Ini adalah shalat satu sebab yang menghilangkan kekhusyu’an, yakni tidak thama’ninah (tanek) dalam shalat. Belum lagi berpalingnya hati dan memikirkan sesuatu di luar shalat. Ada yang saat masuk shalat teringat mobilnya, rumahnya, agenda kerjanya, dagangannya, bahkan lauk makan malamnya. Sehingga mewujudkannya perlu usaha keras dari kita.
Keadaan Ulama Salaf
Kekhusyu’an hati para ulama salaf sudah terlihat saat mereka mengambil air wudhu’. Hati mereka sudah sangat siap untuk menghadap Allah dan bersimpuh di hadapannya. Adalah Ali bin Abi Thalib Radhiyallhu ‘Anhu wajahnya terlihat pucat dan badannya gemetar sehabis berwudhu. Ditanyakan kepada beliau tentang kondisinya. Beliau menjawab, “Datang waktu amanat –shalat- yang pernah Allah tawarkan kepada langit, bumi, dan gunung-gunung maka semuanya enggan untuk memikul amanat itu dan mereka khawatir akan mengkhianatinya, dan sekarang aku mengembannya.”
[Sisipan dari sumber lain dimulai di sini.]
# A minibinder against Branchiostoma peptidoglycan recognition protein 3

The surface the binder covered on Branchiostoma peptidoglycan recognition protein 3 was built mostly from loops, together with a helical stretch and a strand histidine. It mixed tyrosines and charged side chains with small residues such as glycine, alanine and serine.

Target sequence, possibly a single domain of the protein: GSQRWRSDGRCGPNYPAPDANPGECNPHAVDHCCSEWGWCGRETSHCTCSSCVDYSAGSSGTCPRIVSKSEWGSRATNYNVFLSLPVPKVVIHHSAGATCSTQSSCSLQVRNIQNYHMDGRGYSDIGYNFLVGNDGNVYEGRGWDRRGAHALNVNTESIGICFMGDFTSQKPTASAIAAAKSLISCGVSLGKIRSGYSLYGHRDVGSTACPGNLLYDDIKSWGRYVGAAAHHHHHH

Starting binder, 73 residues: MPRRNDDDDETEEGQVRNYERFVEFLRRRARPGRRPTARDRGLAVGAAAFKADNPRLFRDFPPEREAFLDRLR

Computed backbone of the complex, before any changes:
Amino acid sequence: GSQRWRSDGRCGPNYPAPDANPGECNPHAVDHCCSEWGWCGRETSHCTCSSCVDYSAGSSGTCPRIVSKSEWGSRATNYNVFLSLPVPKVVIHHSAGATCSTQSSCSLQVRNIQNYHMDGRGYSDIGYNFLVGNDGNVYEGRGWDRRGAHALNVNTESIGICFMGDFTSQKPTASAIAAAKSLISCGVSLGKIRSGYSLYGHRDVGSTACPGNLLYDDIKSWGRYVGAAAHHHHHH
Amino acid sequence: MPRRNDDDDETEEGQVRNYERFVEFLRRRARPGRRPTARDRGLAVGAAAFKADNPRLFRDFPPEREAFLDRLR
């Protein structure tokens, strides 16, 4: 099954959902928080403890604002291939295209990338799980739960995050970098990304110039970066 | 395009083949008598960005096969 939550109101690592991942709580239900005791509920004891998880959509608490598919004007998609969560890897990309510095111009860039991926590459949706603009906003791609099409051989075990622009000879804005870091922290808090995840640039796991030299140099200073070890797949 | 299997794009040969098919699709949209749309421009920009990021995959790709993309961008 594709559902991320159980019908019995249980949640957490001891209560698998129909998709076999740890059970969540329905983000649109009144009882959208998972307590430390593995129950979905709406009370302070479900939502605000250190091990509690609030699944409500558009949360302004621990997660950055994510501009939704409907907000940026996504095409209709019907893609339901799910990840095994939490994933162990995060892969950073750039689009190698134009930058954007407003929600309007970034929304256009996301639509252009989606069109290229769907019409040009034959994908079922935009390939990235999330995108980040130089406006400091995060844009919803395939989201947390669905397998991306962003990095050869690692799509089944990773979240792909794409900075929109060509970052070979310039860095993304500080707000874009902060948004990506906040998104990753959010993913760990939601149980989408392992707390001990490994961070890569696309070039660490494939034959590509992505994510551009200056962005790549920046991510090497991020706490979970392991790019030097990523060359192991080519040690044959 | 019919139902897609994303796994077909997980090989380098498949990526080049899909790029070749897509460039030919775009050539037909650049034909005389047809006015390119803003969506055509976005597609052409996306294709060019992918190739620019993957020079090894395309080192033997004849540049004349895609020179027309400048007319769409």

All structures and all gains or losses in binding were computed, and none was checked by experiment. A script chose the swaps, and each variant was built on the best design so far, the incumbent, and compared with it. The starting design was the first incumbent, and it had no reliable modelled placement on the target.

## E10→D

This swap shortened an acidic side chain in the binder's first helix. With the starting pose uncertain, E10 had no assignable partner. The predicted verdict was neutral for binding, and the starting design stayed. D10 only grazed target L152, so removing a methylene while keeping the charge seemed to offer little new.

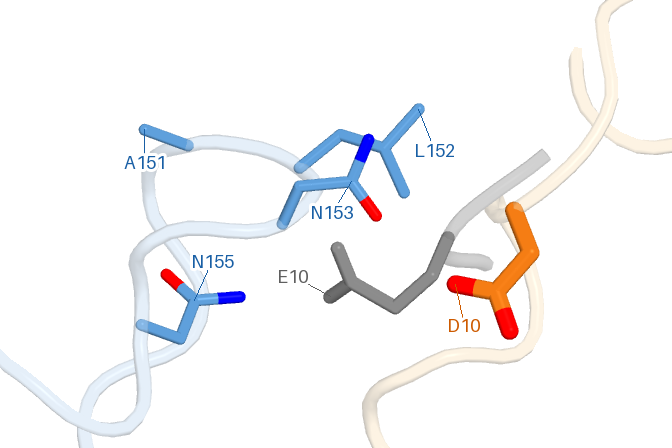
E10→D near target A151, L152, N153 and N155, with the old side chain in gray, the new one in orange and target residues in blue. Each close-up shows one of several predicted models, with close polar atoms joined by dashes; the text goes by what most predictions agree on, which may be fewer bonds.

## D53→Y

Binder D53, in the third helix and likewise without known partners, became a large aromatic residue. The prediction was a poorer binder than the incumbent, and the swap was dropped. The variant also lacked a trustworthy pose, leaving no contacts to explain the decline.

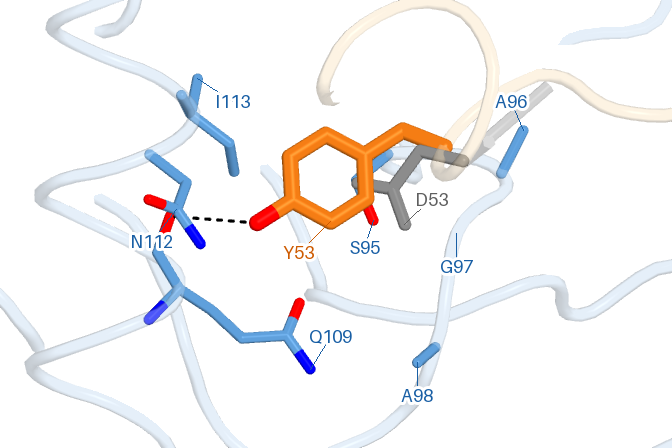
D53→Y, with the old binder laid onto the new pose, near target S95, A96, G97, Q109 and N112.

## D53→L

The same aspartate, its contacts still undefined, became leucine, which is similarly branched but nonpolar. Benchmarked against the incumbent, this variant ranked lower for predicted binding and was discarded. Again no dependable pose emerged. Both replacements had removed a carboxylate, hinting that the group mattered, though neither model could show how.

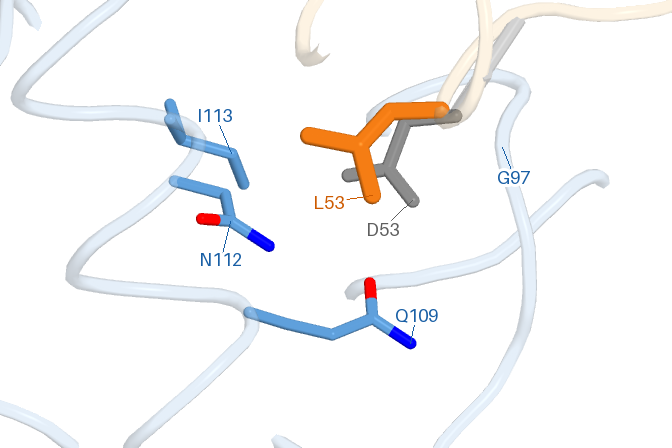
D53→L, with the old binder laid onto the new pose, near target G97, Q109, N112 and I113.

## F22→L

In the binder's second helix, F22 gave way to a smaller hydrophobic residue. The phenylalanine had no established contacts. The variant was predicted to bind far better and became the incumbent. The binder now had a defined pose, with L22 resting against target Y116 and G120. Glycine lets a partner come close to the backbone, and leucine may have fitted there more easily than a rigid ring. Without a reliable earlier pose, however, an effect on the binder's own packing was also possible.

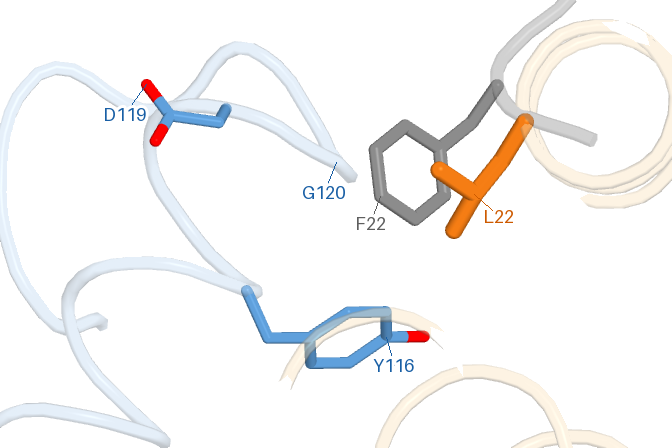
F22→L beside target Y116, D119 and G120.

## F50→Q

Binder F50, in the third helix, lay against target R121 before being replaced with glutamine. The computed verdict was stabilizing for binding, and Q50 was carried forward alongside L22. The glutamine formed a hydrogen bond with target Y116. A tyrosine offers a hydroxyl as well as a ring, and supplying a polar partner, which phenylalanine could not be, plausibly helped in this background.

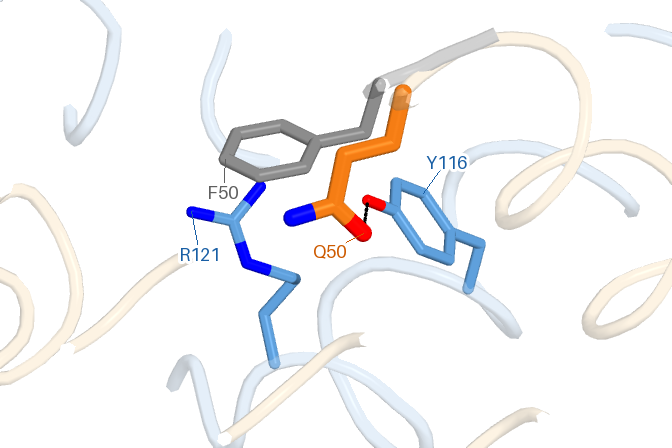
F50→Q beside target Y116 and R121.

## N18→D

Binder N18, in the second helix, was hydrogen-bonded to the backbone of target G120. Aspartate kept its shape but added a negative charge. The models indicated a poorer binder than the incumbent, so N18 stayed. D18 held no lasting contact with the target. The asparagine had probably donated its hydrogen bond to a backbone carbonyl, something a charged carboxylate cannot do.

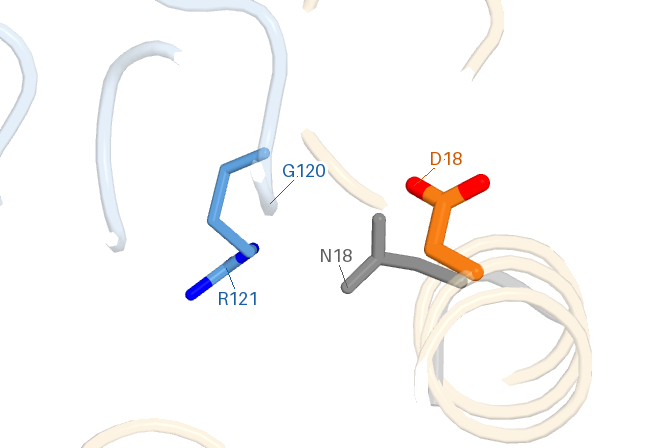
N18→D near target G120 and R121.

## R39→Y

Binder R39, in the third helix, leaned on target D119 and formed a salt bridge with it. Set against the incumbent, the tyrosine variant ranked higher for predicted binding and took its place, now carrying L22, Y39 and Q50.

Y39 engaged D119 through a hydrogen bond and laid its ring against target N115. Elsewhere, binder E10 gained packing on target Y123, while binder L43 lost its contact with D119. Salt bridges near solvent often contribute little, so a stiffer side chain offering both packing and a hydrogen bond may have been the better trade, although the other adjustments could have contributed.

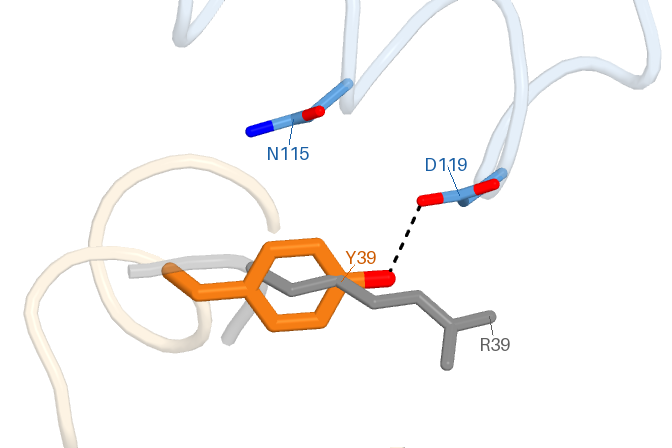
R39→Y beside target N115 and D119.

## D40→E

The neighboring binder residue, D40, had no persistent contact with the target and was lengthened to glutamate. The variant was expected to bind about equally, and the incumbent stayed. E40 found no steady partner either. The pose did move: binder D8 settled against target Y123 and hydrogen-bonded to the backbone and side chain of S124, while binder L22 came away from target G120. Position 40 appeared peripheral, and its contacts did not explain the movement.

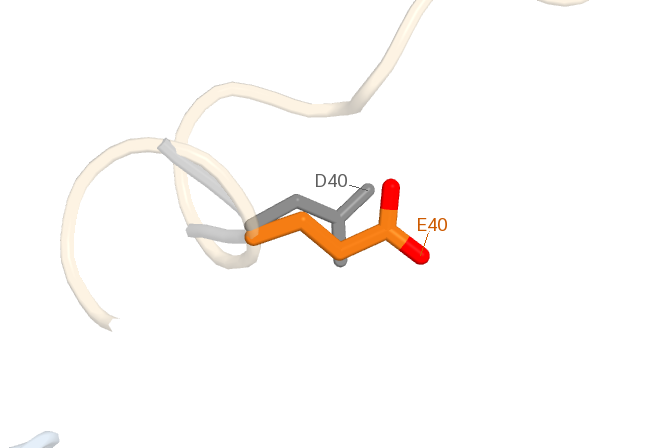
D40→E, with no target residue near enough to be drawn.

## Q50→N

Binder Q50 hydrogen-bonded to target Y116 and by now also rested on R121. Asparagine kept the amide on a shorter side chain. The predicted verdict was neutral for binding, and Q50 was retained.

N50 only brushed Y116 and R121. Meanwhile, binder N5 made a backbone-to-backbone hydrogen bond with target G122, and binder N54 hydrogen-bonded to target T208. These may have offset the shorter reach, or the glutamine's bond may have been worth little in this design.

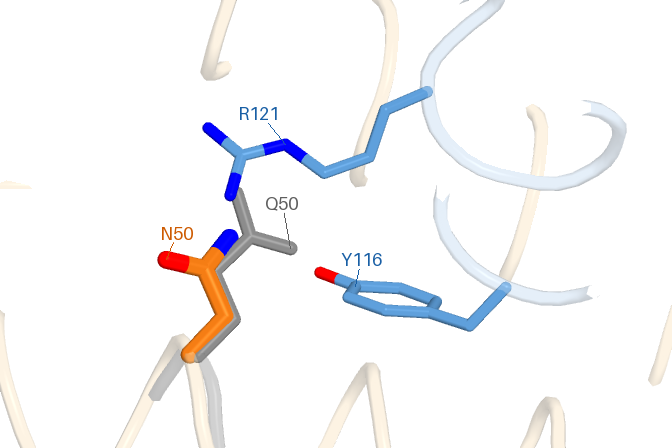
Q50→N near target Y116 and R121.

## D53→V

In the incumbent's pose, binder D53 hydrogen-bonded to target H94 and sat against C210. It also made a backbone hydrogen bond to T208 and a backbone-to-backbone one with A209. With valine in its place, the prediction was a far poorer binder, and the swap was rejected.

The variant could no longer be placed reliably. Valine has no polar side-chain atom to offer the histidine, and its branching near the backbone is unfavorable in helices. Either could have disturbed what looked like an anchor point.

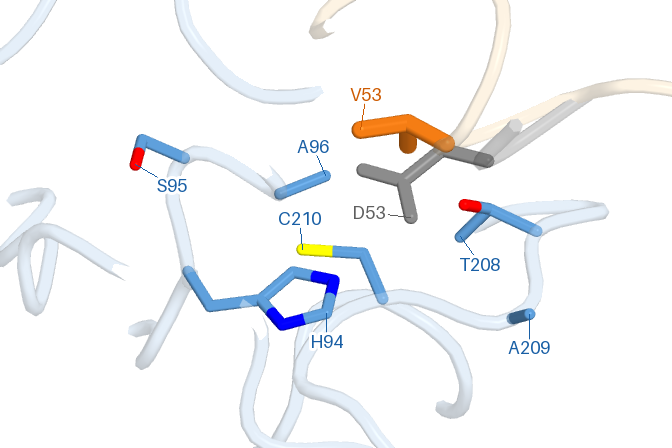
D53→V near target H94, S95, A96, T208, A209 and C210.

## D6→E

Apabila Zainal Abidin Ali bin Husain Radhiyallhu ‘Anhum berdiri shalat maka badannya terlihat gemetar. Ditanyakan kepadanya tentang hal itu. Ia menjawab, “Tahukan kalian di depan siapa aku berdiri?”
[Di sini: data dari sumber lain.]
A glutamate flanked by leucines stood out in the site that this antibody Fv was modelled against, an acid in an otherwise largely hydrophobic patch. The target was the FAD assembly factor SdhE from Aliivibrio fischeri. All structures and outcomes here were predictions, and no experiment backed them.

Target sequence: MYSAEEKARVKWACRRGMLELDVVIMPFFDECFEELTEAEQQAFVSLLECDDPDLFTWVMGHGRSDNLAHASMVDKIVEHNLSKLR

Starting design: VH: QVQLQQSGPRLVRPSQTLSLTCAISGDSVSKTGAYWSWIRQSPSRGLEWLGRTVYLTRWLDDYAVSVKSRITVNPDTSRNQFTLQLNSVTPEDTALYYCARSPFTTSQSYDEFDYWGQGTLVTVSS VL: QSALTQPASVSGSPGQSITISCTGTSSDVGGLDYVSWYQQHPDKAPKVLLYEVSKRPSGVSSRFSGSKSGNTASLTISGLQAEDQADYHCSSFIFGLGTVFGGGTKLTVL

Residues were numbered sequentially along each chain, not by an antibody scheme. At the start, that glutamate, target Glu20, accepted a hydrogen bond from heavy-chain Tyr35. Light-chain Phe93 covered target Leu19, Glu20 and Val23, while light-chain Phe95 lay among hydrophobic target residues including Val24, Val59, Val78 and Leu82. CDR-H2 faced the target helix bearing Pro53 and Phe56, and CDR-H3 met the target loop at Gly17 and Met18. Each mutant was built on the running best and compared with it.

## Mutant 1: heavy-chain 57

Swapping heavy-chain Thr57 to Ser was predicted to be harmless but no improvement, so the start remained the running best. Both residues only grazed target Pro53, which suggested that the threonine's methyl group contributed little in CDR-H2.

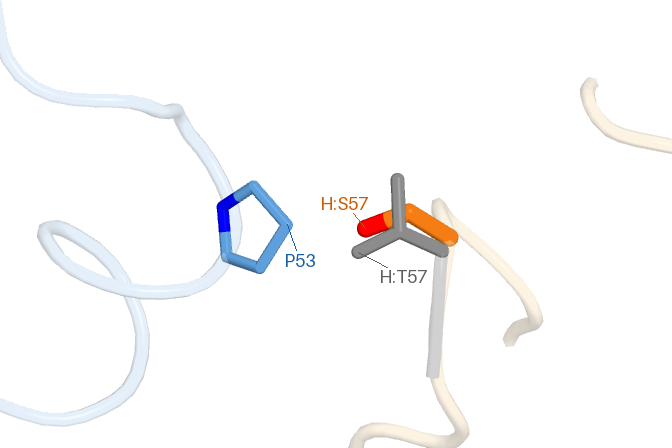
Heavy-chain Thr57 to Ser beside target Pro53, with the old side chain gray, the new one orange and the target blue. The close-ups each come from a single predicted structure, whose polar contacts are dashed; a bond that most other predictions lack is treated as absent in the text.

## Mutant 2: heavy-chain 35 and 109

Karenanya, Ibnu Abbas Radhiyallhu ‘Anhu berkata tentang firman Allah, “(yaitu) orang-orang yang khusyu’ dalam shalatnya” beliau berkata: Mereka takut dan diam dengan tenang.
Adalah Abu Bakar al-Shiddiq Radhiyallhu ‘Anhu, orang terbaik dari umat ini setelah Rasululullah Shallallahu ‘Alaihi Wasallam, apabila mulai shalat sebagai imam maka tak jelas bacaannya karena banyaknya menangis. Beliau adalah laki-laki yang banyak menangis yang tak kuasa nahan air matanya saat membaca Al-Qur’an.
Dalam keterangan lain, Umar bin Khathab pernah menangis sampai bercucuran air matanya saat membaca surat Yusuf pada shalat Shubuh.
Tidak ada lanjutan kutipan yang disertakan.